Until 2015, the Royal Scotsman motive power was provided by West Coast Railways, usually using Class 37, Class 47 or Class 57 diesel locomotives.

For the 2016 season, the haulage contract was taken over by GB Railfreight. Two of their locomotives, 66743 and 66746, being dedicated to the train. These were repainted into Belmond Royal Scotsman maroon livery with appropriate decals in April/May 2016, the work being carried out by Arlington Fleet Services at Eastleigh Works in Hampshire. 66746 appeared first, being released on 11 April with 66743 following on 30 May.

In July 2025 Belmond and GBRf have agreed, to use from 2027 the dual-mode locomotives for sustainability reasons.

==Related trains==
The train was a definite inspiration for Belmond's other luxury service Grand Hibernian which entered in service in August 2016 for trips in Ireland and Northern Ireland but ceased in February 2021. The train was made of Irish Mark 3 carriages, including five sleeping cars, two restaurant cars and an observation car, featuring a very similar composition and carriage layouts to the Royal Scotsman.

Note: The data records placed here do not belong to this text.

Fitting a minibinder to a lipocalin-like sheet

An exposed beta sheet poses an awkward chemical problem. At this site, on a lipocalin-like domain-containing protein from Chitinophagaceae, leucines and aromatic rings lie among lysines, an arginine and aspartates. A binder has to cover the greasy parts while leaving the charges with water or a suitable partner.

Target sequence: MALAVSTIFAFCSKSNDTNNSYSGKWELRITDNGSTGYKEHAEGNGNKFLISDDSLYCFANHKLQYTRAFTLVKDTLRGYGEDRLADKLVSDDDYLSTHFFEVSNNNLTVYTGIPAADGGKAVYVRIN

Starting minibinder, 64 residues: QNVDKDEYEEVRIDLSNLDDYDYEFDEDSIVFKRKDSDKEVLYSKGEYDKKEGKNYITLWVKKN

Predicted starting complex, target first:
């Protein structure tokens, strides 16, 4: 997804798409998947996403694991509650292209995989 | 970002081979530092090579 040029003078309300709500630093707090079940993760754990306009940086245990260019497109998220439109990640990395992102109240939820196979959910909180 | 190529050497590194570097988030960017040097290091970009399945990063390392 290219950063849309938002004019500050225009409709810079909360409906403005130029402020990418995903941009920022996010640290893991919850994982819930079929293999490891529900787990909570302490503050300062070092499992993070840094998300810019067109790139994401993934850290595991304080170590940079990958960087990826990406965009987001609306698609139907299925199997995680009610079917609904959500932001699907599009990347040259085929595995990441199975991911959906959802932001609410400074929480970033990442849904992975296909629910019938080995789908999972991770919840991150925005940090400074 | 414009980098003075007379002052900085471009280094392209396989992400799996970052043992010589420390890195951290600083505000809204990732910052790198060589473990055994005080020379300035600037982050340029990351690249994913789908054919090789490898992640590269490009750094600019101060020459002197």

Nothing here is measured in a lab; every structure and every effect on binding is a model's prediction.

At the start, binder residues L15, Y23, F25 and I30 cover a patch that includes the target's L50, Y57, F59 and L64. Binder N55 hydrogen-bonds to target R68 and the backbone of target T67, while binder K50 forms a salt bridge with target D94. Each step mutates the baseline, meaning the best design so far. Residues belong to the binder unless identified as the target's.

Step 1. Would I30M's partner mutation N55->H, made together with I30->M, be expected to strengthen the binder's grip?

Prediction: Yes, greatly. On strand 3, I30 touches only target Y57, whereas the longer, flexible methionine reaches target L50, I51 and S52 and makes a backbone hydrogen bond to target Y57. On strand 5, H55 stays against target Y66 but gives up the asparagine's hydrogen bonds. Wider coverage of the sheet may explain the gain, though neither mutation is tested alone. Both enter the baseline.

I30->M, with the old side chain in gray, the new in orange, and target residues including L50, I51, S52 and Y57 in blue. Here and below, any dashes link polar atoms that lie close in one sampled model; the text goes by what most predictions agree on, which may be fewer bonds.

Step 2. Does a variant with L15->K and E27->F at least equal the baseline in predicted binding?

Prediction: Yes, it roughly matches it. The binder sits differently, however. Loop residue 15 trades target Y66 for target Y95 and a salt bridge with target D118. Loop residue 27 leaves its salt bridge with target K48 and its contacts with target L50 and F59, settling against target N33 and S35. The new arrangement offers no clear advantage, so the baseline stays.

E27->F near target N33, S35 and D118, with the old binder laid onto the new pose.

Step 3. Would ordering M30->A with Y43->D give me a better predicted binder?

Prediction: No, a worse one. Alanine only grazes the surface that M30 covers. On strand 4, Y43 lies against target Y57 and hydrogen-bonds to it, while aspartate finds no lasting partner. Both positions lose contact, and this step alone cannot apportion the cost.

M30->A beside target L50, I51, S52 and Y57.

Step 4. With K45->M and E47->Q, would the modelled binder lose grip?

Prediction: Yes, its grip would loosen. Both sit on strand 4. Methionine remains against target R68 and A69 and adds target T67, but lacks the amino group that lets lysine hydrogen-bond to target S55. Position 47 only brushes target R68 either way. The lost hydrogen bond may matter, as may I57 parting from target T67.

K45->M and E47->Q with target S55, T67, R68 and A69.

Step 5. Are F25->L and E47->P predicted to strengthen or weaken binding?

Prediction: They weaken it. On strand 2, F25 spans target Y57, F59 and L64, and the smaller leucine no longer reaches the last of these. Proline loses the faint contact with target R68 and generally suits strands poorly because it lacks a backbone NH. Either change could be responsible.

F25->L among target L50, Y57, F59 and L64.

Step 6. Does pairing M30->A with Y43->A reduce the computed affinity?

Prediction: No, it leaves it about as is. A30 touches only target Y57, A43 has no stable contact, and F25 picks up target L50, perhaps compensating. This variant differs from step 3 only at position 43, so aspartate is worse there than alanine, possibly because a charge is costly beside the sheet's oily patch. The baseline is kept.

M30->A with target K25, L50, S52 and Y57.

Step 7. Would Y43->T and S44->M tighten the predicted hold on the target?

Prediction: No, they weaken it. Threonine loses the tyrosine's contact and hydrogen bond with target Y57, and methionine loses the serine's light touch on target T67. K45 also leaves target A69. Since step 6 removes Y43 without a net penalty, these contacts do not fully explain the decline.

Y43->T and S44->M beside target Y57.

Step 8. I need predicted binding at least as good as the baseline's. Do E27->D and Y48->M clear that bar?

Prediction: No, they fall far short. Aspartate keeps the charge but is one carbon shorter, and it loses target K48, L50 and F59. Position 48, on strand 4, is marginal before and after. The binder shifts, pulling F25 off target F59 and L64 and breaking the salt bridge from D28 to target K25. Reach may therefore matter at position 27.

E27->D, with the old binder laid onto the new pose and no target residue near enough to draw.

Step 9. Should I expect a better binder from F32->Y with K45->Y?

The carriages left Ireland in 2022, and Belmond planned to relocate the train to a new place inside Europe. It has been realized in shape of the new service Britannic Explorer, which had its first ride in July 2025, featuring round trips from London to Cornwall, Wales and The Lake District. Like the latest improvements of Royal Scotsman, the train has Grand Suite compartments and a room for wellness treatments.